|Formation||14 July 1986|
|Founded at||Sheffield, England|
|Type||Graphic design studio|
The Designers Republic (also tDR, and styled as The Designers Republic™) is a British graphic design studio based in Sheffield, England, founded in 1986 by Ian Anderson and Nick Phillips. They are best known for electronic music logos, album artwork, and anti-establishment aesthetics, embracing "brash consumerism and the uniform style of corporate brands". Work by tDR is held in the permanent collections of the Museum of Modern Art and the Victoria and Albert Museum.
The studio in its larger form closed in January 2009, with Anderson stating it would continue in a more "slimline" form.
Work by the Designers Republic generally is viewed as "playful and bright" and considered Maximum-minimalist, mixing images from Japanese anime and subvertised corporate logos, with a postmodern tendency towards irony. It often features statements/slogans such as "Work Buy Consume Die", "Robots Build Robots", "Customized Terror", "Buy nothing, pay now", and "Made in the Designers Republic". They also celebrated their northern roots with phrases like "Made in the Designers Republic, North of Nowhere" and "SoYo" (referring to Sheffield's county of South Yorkshire) — affirming they were not from London's design community in Soho.
Initially, Ian Anderson founded The Designers Republic to design flyers for the band Person to Person, which he managed at the time. His first ideas were inspired by Russian constructivism. Nick Phillips, a sculptor and the organ player in World of Twist, soon joined him, and the duo created a visual identity for Fon Records, and album cover for Chakk’s 10 Days in an Elevator. This financed a studio space in the boardroom of a former engineering works.
Another early client which brought them to the wider public's attention was Leeds band Age of Chance, for whom they developed a series of record covers between 1986 and 1987, beginning with a cover of the Prince track "Kiss". The duo worked 72-hour shifts, doing everything by hand using photocopiers, craft knives and spraymount. The record label loved the artwork but not the repro costs, which came to £9000 for Age of Chance's debut album, One Thousand Years of Trouble.
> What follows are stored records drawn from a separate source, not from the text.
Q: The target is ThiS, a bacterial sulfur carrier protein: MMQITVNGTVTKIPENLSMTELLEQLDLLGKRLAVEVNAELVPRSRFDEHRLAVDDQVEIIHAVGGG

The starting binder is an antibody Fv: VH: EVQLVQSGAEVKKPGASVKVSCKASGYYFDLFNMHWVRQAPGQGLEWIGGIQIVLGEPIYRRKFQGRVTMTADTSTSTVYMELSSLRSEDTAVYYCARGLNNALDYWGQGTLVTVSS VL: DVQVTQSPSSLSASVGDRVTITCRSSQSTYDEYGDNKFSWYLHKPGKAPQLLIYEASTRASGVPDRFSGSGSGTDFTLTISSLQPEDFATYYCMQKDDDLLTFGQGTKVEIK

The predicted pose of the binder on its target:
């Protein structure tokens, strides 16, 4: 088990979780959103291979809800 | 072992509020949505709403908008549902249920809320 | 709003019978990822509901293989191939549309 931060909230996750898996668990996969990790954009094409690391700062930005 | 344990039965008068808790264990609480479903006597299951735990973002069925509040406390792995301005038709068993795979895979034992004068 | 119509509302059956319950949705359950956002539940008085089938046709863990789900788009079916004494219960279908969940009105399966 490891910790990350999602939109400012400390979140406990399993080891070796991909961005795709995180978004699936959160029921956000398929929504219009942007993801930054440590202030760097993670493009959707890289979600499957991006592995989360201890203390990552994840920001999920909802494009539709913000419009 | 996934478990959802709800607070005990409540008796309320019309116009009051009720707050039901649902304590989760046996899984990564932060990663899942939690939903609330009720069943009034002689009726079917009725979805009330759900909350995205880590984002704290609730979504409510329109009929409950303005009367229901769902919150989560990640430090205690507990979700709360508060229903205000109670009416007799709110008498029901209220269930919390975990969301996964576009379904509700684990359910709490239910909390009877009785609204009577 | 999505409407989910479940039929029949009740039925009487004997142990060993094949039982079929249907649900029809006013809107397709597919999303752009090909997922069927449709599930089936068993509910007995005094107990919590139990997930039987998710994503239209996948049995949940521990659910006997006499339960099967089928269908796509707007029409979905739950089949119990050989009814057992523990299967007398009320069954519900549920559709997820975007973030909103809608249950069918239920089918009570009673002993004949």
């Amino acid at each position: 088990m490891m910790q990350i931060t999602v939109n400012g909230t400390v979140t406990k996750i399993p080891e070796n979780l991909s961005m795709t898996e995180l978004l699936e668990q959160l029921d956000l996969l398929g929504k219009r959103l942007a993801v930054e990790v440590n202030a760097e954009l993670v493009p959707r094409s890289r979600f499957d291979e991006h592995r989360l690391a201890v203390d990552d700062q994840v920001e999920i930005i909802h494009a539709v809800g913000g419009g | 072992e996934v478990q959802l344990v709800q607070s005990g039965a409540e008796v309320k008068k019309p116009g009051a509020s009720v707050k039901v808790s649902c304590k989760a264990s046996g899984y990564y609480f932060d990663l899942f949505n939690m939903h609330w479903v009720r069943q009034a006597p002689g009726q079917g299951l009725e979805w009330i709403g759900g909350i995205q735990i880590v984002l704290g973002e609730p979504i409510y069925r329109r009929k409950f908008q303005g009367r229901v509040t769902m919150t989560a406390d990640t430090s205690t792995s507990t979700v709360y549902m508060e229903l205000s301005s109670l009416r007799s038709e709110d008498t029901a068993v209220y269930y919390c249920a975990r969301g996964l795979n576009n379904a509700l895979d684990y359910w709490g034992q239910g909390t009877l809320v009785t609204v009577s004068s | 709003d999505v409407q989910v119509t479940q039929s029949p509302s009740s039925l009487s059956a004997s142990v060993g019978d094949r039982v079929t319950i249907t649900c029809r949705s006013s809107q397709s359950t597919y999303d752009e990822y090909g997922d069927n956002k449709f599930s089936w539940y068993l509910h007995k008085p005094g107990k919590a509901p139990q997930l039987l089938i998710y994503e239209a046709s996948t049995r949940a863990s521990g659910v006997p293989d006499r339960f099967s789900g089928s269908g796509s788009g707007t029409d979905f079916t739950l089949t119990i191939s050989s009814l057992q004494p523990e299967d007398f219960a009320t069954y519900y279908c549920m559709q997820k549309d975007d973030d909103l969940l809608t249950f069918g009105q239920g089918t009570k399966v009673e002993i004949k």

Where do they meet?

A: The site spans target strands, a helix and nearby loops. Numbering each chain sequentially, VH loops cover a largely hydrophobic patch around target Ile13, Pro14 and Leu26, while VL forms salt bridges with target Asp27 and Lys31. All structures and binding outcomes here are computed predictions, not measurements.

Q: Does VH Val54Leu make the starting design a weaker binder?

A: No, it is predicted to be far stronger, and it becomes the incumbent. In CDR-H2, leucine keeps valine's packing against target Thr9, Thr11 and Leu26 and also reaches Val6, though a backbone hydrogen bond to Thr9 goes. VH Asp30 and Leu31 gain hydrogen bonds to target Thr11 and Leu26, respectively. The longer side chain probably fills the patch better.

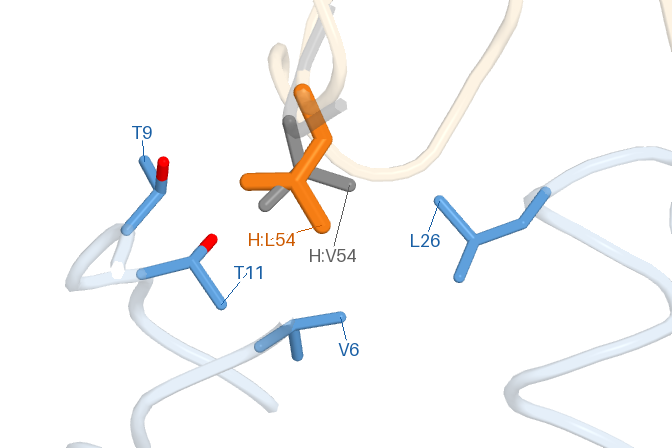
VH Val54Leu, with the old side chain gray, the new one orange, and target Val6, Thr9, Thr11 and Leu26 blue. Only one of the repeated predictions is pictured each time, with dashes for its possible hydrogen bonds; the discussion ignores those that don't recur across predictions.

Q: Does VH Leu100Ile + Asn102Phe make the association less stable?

The sleeve of the 1987 12-inch "Don't Get Mad... Get Even! (The New York Remixes)" was selected as one of Q’s "100 Best Record Covers of All Time" in 2001.
Their work for Age of Chance led to further record sleeve work for Krush and Pop Will Eat Itself, for whom tDR bastardised the Pepsi logo to form the band's visual identity. 
In the 1990s, they established a faux corporation branded 'Pho-Ku', to express their dislike of corporate-driven consumerist identity.
In 1994, Emigre magazine devoted a whole issue to the Designers Republic. A copy is held by MoMA. This issue is still Emigre’s best-ever seller and is now sold out, changing hands for up to £750.
The Designers Republic later produced album cover designs for the electronica label Warp Records (also based in Sheffield). They designed the covers for most Warp artists, including Autechre and Aphex Twin. They also worked for other labels, designing sleeves for Moloko, Fluke, Funkstörung, The Orb, Pulp (and Jarvis Cocker), Supergrass and Towa Tei, and the New York City label Sleeping Giant Glossolalia.
Outside the music industry, tDR created the visuals, packaging and manual for the PlayStation–Sega Saturn game Wipeout (1995), the interface for the PC game Hardwar (1998), and packaging and posters for the first Grand Theft Auto (1997). They collaborated with Swatch in 1996 to design their own watch. They also designed the packaging for Sony's AIBO.
The book 3D → 2D: Adventures in And Out Of Architecture, released in 2001, was an architectural examination of the Chamber of Commerce and Industry of Slovenia presented in the graphic style of their previous work.
tDR has consulted on the re-branding of the city of Quito, capital of Ecuador, and was the only non-national design company to be invited to propose a new flag for Slovenia. tDR was also commissioned to create a logo and general graphic design by French musician-producer Julien Civange for its Music2titan mission to take music on the European Space Agency's Cassini–Huygens probe to the moon Titan in 2004.
On 20 January 2009, after 23 years in operation, tDR went into voluntary liquidation, Anderson bought back the company name and assets, and relaunched tDR as a smaller outfit.
Early 2020, the company's website was relaunched with an overview of their works.